Wickramarachchi was born on 28 September 1889 in Nadungamuwa Gampaha as the third son of the family to Velum Perera Wickramarachchi, an indigenous medical practitioner and his wife Sara Nona Dharmawathi. He received his primary education at Henegama Government School and secondary education at Uttharamulla Pirivena. He entered the Vidyodaya Pirivena circa.1909 and graduated in oriental languages in 1913 with the title Rajakiya Pandit. In 1917 he sat for the notary exam and became a notary public. The same year he won a scholarship to Jamini Bhushan Ray Ashtanga Ayurvedic Vidyalaya in Calcutta. After three years of studying there he earned his degree of LAMS (Hons) in 1920 and the degree of Kaviranjan from Kaliya Ayurveda Bavan in 1921. Pandit Wickramarachchi married Adhikari Appuhamilage Sumanawathi Jayasundara in 1924, with whom he had one son and three daughters.

==Career and service==
Pandit Wickramarachchi started his professional career at Gampaha and became the prominent Ayurveda practitioner at that time. He established Gampaha Siddhayurveda Vidyalaya in 1929 and maintained the Vidyalaya at his own expenses and no fees were charged from the students even for lodging. Pandit Wickramarachchi started the medicine factory attached to the Vidyalaya in the 1930s (1932 or 1934).

Wickramarachchi Veda Ralahami was a well disciplined devout Buddhist and rendered his service as the Editor of Sinhala Bauddhaya from 1914 to 1917 in request of the Buddhist revival leader Srimath Anagarika Dharmapala. His contribution for Journals, Magazines and Newspapers was enormous. He wrote five to six books on Ayurveda medicines and a route to a healthy life, even today some of his books such as "Bojana Sangrahaya", "Lakdiva Raktha Roga Sangarahaya" are extremely popular books among the Ayurvedic practitioners and consider them as classics.

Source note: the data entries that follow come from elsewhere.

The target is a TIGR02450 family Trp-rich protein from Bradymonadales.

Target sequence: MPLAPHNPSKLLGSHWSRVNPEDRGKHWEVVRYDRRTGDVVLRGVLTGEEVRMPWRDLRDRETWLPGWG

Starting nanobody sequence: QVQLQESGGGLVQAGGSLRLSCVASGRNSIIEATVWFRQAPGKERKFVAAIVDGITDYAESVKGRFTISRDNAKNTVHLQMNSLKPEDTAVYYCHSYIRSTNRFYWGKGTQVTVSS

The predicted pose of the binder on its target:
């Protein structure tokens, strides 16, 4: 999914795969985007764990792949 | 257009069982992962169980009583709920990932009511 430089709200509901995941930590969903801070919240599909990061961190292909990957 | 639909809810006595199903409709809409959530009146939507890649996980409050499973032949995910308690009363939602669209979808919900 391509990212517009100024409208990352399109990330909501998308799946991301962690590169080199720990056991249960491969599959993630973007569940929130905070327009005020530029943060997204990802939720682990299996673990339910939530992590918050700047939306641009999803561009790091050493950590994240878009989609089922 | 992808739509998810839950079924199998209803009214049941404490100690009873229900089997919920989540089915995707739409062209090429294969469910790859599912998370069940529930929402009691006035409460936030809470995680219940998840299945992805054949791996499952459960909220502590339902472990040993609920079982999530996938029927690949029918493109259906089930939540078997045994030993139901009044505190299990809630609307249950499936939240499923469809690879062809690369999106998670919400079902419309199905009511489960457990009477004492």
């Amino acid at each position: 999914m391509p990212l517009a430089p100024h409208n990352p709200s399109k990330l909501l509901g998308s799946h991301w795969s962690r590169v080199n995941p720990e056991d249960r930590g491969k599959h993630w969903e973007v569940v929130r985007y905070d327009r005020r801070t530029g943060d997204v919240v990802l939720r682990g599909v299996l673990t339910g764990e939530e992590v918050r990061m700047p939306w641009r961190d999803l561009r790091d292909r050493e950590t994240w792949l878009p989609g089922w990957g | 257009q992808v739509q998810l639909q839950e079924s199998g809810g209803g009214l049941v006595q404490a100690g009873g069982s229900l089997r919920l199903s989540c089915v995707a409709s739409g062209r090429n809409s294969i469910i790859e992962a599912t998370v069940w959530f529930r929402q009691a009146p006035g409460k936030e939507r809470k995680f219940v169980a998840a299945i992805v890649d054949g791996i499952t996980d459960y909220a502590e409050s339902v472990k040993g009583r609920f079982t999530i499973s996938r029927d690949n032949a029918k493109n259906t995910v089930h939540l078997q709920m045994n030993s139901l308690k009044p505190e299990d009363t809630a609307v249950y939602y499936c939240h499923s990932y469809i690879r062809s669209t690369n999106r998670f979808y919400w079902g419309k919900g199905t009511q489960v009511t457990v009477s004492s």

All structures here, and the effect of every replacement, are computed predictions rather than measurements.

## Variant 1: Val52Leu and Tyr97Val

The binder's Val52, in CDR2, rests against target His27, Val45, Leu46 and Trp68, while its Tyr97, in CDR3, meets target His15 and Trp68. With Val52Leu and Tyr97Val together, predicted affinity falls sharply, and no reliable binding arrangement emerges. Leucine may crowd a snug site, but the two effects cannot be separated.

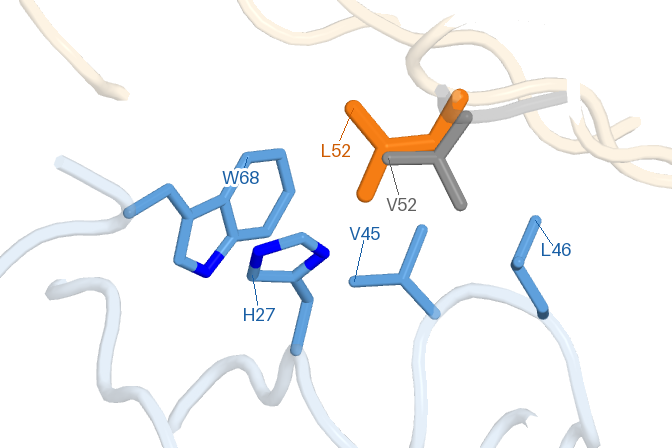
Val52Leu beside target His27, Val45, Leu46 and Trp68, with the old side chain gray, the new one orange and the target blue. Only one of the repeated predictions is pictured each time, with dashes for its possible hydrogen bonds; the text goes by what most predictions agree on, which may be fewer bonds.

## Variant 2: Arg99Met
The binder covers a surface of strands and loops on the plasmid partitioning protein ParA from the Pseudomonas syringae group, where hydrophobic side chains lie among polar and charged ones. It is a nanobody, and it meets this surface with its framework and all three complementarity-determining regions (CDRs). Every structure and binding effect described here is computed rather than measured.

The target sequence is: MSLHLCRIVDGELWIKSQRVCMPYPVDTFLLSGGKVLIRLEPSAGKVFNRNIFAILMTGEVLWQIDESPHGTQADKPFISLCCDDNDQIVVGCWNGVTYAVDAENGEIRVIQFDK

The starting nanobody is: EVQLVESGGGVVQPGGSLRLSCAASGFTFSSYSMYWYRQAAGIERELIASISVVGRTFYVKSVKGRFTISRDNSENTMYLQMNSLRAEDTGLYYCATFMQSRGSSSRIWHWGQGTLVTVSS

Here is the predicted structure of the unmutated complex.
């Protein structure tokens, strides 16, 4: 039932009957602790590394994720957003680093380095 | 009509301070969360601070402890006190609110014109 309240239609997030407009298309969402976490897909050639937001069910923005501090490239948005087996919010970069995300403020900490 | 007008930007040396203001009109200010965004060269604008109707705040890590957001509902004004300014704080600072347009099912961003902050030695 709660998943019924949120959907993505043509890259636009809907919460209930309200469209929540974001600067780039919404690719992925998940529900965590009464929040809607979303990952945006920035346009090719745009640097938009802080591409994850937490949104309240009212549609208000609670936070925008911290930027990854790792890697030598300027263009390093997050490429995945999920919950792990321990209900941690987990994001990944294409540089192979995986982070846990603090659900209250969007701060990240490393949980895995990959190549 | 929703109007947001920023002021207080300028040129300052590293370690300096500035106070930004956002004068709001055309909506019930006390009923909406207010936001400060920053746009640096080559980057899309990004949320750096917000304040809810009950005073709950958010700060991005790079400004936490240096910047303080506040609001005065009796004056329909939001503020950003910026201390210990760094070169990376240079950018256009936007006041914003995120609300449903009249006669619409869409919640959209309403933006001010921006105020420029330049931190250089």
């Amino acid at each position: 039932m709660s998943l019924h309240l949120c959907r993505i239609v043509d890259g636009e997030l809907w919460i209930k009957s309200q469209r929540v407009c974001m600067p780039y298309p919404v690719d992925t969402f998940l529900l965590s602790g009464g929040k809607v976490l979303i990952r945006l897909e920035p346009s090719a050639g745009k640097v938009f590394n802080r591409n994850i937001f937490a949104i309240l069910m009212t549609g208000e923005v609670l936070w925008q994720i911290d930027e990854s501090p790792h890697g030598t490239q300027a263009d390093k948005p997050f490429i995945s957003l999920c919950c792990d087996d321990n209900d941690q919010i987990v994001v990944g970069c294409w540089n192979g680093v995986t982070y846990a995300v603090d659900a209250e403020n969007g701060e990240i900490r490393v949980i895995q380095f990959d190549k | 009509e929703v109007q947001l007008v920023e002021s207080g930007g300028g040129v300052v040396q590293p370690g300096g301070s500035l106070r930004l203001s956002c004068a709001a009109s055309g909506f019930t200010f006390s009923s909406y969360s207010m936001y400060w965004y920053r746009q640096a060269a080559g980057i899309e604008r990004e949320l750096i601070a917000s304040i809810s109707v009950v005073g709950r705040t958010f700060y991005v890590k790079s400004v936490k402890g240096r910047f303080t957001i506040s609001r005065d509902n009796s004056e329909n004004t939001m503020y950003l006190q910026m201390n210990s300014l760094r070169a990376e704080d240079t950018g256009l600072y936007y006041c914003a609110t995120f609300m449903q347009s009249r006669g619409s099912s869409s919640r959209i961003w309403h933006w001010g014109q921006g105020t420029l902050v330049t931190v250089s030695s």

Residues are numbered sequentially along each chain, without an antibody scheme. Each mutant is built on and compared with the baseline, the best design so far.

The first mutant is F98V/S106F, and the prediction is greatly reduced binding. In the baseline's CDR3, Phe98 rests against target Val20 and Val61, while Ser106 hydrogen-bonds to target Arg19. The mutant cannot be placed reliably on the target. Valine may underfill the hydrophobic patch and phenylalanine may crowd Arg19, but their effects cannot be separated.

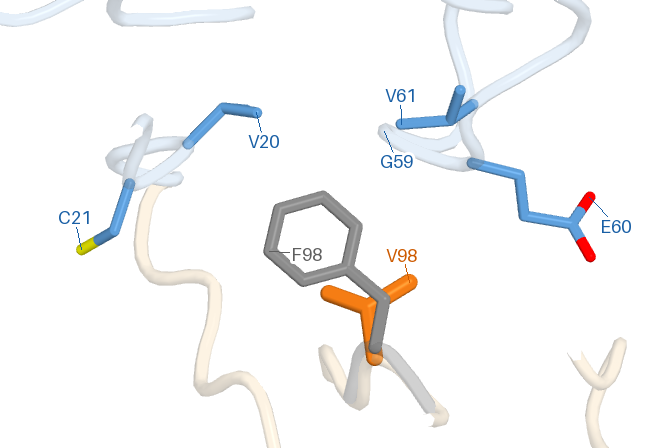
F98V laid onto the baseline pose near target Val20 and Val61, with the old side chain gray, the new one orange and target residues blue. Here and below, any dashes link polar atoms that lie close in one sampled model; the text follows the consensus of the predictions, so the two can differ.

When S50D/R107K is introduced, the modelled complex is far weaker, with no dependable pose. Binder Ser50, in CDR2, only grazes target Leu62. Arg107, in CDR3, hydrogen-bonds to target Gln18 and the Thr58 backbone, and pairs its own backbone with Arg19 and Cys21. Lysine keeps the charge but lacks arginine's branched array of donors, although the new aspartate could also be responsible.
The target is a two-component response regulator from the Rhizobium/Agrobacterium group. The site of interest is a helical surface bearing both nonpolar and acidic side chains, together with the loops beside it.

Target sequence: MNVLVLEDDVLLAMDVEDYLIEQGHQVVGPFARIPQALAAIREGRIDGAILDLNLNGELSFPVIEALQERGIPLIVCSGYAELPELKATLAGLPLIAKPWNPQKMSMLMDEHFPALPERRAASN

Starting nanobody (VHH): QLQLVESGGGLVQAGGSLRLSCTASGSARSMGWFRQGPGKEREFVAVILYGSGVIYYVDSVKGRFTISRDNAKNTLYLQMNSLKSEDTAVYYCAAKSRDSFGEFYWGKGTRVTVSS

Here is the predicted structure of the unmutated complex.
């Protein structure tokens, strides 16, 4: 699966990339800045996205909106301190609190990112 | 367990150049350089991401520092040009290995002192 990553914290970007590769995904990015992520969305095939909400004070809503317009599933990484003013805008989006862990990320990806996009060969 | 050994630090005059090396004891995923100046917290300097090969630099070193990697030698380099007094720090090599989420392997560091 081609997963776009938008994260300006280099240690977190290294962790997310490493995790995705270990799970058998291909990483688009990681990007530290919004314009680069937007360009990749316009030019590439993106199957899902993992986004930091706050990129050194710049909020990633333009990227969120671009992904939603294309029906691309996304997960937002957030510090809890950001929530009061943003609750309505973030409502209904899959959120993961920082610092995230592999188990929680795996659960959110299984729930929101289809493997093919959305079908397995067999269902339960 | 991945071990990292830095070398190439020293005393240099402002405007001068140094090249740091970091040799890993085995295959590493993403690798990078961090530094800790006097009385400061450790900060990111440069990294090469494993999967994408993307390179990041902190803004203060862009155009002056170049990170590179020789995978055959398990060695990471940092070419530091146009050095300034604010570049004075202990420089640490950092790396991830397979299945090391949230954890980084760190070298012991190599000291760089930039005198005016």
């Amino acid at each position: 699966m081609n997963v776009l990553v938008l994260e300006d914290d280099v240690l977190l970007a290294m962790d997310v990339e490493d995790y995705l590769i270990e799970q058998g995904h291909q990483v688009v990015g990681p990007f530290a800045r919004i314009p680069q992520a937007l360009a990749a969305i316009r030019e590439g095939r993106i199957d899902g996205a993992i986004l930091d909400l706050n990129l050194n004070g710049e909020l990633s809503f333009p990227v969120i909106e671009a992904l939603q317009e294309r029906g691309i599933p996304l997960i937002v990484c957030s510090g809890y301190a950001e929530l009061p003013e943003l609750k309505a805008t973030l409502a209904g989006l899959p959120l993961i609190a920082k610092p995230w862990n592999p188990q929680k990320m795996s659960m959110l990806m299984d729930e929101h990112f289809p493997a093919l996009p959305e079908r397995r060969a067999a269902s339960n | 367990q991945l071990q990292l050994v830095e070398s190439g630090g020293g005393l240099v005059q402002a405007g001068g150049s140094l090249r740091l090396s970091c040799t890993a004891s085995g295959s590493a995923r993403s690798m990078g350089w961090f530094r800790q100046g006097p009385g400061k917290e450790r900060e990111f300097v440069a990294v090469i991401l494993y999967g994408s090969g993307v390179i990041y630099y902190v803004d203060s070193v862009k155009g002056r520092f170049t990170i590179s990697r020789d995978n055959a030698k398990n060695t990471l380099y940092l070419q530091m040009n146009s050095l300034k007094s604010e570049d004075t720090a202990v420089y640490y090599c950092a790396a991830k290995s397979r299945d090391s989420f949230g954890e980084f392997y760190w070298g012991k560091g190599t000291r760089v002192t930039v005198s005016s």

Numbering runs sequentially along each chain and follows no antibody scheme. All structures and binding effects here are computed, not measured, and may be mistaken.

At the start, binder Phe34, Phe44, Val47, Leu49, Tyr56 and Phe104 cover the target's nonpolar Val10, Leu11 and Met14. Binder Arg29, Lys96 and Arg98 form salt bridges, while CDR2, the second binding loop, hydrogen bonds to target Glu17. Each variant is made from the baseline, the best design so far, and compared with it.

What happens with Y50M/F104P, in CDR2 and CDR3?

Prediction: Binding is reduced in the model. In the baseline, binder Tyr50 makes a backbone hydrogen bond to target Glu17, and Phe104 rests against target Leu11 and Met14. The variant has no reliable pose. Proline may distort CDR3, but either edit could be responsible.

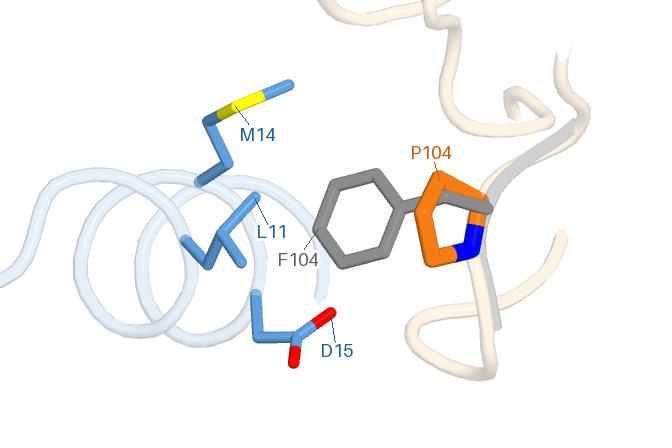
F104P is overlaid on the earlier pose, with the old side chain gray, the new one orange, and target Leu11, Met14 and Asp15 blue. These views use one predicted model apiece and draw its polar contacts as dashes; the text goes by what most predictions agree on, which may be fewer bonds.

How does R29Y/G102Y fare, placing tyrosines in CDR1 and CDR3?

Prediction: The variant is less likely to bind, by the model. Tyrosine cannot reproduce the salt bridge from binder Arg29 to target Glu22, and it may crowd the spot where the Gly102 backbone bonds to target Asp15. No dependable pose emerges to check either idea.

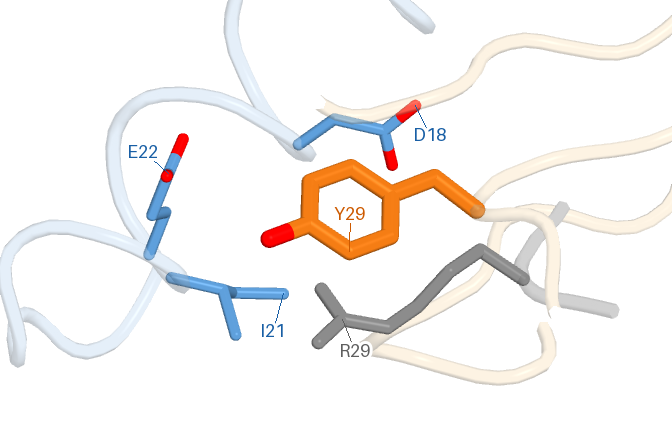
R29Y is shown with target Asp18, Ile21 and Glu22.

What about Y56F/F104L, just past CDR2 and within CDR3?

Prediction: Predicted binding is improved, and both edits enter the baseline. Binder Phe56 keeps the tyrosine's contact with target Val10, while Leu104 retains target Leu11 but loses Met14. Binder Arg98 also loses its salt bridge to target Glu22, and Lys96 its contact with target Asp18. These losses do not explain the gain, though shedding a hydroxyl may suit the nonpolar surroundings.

The Government of Ceylon in 1957 nominated him as a member of the Senate of Ceylon, in appreciating his services. Considering his professional career, the Vidyodaya University of Ceylon granted him the Degree of Ayurveda Chakravarti in 1960 and later on he was the Dean of the Faculty of Science of Vidyodaya University. He extended his service for 46 years in the Gampaha Siddhayurveda Vidyalaya until 1975.

==Death==
Pandit Wickramarachchi died peacefully on 29 March 1975 at his home in Gampaha.